- Also known as: The Fairy Vibe Mother
- Origin: Queens, New York, U.S.
- Years active: 2015–present
- Label: Top Dawg

= DJ Miss Milan =

DJ Miss Milan is an American DJ and producer. She has performed with artists such as Justine Skye, Saweetie and SZA, and worked with artists such as Beyoncé, Combat Jack, Doja Cat, and DJ Khaled. Her most prominent partnership is with Doechii, for whom she is her official DJ. Her work with Doechii includes the song "Boom Bap" on Alligator Bites Never Heal, which won Best Rap Album at the 67th Annual Grammy Awards. She is also the founder of EMPWR Beats. She is currently signed with Top Dawg Entertainment.

==Biography==

===Early life===
DJ Miss Milan was born in Brooklyn, New York and raised in Queens. She is of Barbadian and Guyanese descent. Her parent's Caribbean roots partly inspired her interest in music from an early age. Milan was raised by her grandparents as her mother could not care for her at that time. She bought her first DJ equipment at a pawn shop while working 2 jobs and living with her grandmother. She left her job at the time in 2017 to dedicate herself to DJing.

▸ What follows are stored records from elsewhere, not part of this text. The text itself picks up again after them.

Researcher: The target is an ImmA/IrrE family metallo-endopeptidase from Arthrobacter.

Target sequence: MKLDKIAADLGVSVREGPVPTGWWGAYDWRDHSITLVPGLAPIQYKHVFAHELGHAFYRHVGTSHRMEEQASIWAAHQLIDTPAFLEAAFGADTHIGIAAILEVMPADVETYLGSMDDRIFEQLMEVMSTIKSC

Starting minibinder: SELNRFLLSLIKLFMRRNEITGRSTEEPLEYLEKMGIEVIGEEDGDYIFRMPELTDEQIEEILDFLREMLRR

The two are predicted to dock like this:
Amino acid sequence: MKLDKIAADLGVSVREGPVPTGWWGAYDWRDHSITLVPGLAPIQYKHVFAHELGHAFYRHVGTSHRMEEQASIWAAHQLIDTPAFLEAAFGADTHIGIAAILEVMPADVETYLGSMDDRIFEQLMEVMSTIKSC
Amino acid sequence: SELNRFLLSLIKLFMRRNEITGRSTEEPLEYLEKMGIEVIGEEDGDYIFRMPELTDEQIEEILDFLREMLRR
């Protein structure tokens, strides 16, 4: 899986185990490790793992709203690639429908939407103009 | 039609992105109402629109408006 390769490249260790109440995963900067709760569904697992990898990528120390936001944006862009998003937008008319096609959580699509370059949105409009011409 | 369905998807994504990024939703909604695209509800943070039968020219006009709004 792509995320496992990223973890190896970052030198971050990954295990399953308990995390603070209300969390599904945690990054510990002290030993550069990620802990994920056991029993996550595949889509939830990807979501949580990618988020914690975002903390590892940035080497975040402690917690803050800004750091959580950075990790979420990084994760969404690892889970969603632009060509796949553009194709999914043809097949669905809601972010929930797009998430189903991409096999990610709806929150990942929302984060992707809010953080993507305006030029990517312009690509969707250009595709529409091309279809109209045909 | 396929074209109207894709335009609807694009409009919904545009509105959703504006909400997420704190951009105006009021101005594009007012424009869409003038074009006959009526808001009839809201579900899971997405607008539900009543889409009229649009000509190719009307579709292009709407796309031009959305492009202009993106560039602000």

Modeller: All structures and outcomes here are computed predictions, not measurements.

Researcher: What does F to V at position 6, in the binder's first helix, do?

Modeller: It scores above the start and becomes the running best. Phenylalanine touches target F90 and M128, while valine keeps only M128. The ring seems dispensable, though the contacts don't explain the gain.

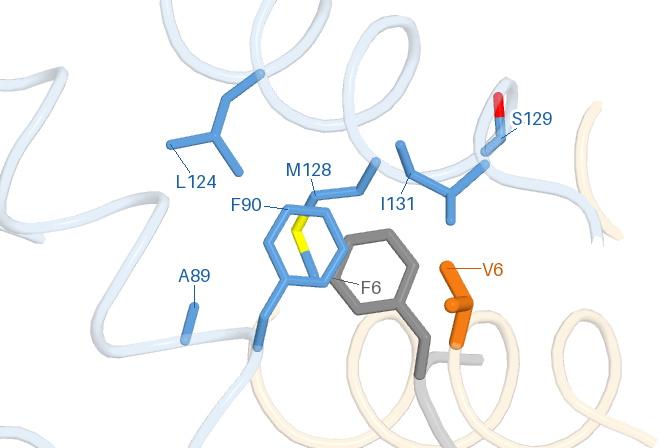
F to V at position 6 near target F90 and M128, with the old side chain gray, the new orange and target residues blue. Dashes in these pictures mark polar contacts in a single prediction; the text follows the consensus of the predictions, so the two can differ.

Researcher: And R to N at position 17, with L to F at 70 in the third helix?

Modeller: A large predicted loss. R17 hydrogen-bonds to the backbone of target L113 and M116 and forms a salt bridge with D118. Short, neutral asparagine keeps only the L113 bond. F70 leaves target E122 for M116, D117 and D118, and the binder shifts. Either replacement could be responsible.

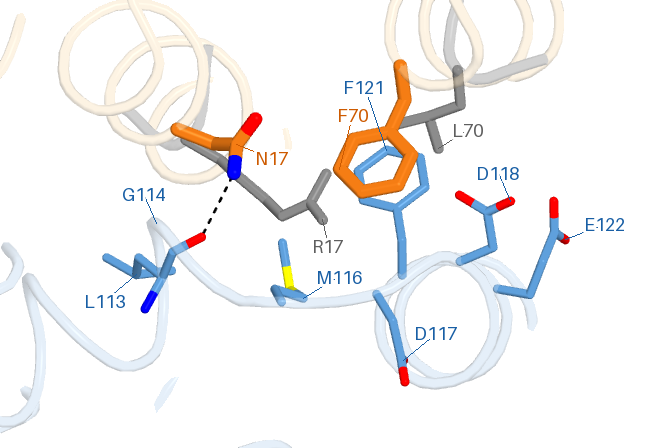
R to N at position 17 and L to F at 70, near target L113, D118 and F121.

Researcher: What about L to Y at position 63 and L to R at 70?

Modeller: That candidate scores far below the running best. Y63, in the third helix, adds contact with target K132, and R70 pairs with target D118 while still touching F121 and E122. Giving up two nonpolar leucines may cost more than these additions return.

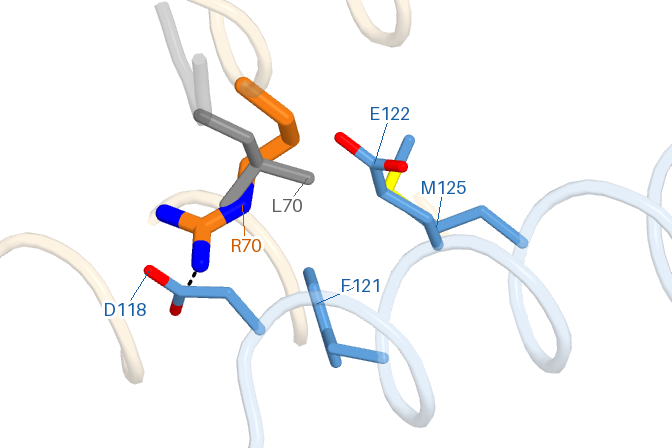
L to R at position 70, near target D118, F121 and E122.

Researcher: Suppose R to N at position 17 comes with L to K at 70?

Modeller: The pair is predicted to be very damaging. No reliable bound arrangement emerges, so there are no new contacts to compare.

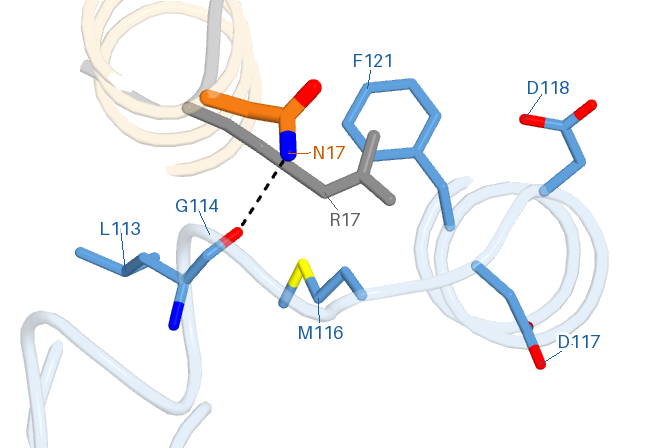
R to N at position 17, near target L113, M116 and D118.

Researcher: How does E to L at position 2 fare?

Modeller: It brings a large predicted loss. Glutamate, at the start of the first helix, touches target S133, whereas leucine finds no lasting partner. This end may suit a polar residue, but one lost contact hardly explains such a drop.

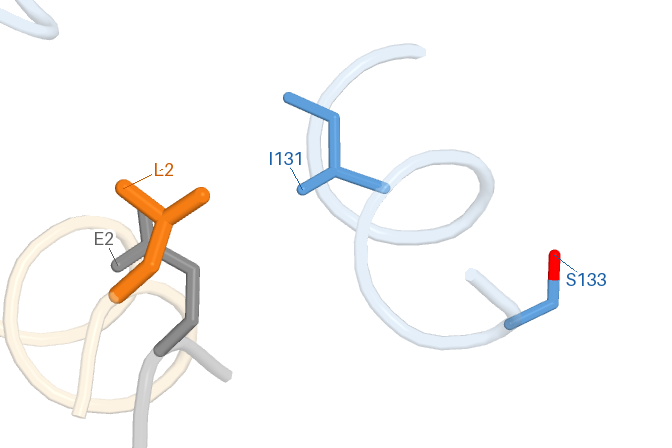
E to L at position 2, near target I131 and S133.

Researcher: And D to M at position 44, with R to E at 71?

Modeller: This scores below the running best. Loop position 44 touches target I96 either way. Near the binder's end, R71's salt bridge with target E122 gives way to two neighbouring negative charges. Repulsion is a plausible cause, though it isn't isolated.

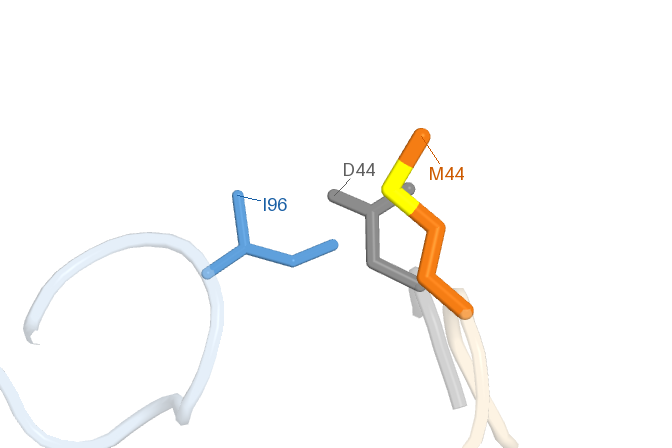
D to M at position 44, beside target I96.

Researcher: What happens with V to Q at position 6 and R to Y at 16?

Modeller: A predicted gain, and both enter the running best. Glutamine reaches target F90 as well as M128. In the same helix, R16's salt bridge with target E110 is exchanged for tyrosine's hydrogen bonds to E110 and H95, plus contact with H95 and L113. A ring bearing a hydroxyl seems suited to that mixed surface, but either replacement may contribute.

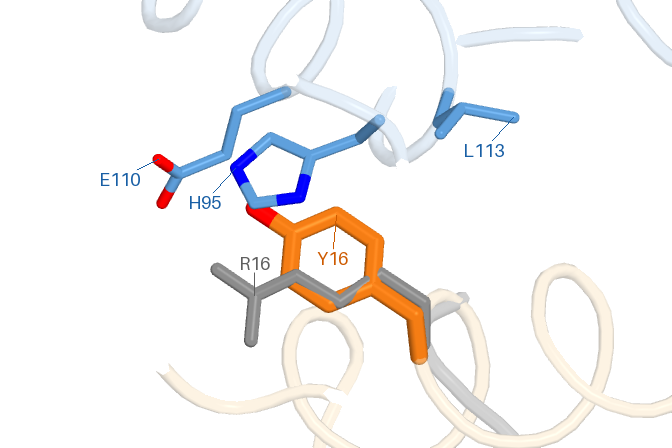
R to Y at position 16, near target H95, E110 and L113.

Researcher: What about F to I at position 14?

She initially played small gatherings and functions, but transitioned to clubs and larger venues as time went on. Her inspirations include DJ Cocoa Chanelle, Mister Cee, DJ Jazzy Joyce, Kid Capri, and DJ Spinderella. Mister Cee in particular became a mentor to DJ Miss Milan and referred to her as him "in final form".

===Career===
DJ Miss Milan performed with Saweetie in the late 2010s and early 2020s. She and Doechii met in 2020 after Milan included Doechii in a playlist she created in 2019 to feature more underground female artists, to which Doechii reached out to thank her for the inclusion. They began to work together in 2020, first performing together at the Move Forward festival in Brooklyn. She has performed with Doechii on tour, at Coachella, at the Grammys, and on Tiny Desk Concerts. She co-produced the song "Boom Bap" on Doechii's 2024 album Alligator Bites Never Heal, which won Best Rap Album at the 67th Annual Grammy Awards. Their partnership has been cited by publications such as BET as a prime example of a recent female rapper-DJ duo.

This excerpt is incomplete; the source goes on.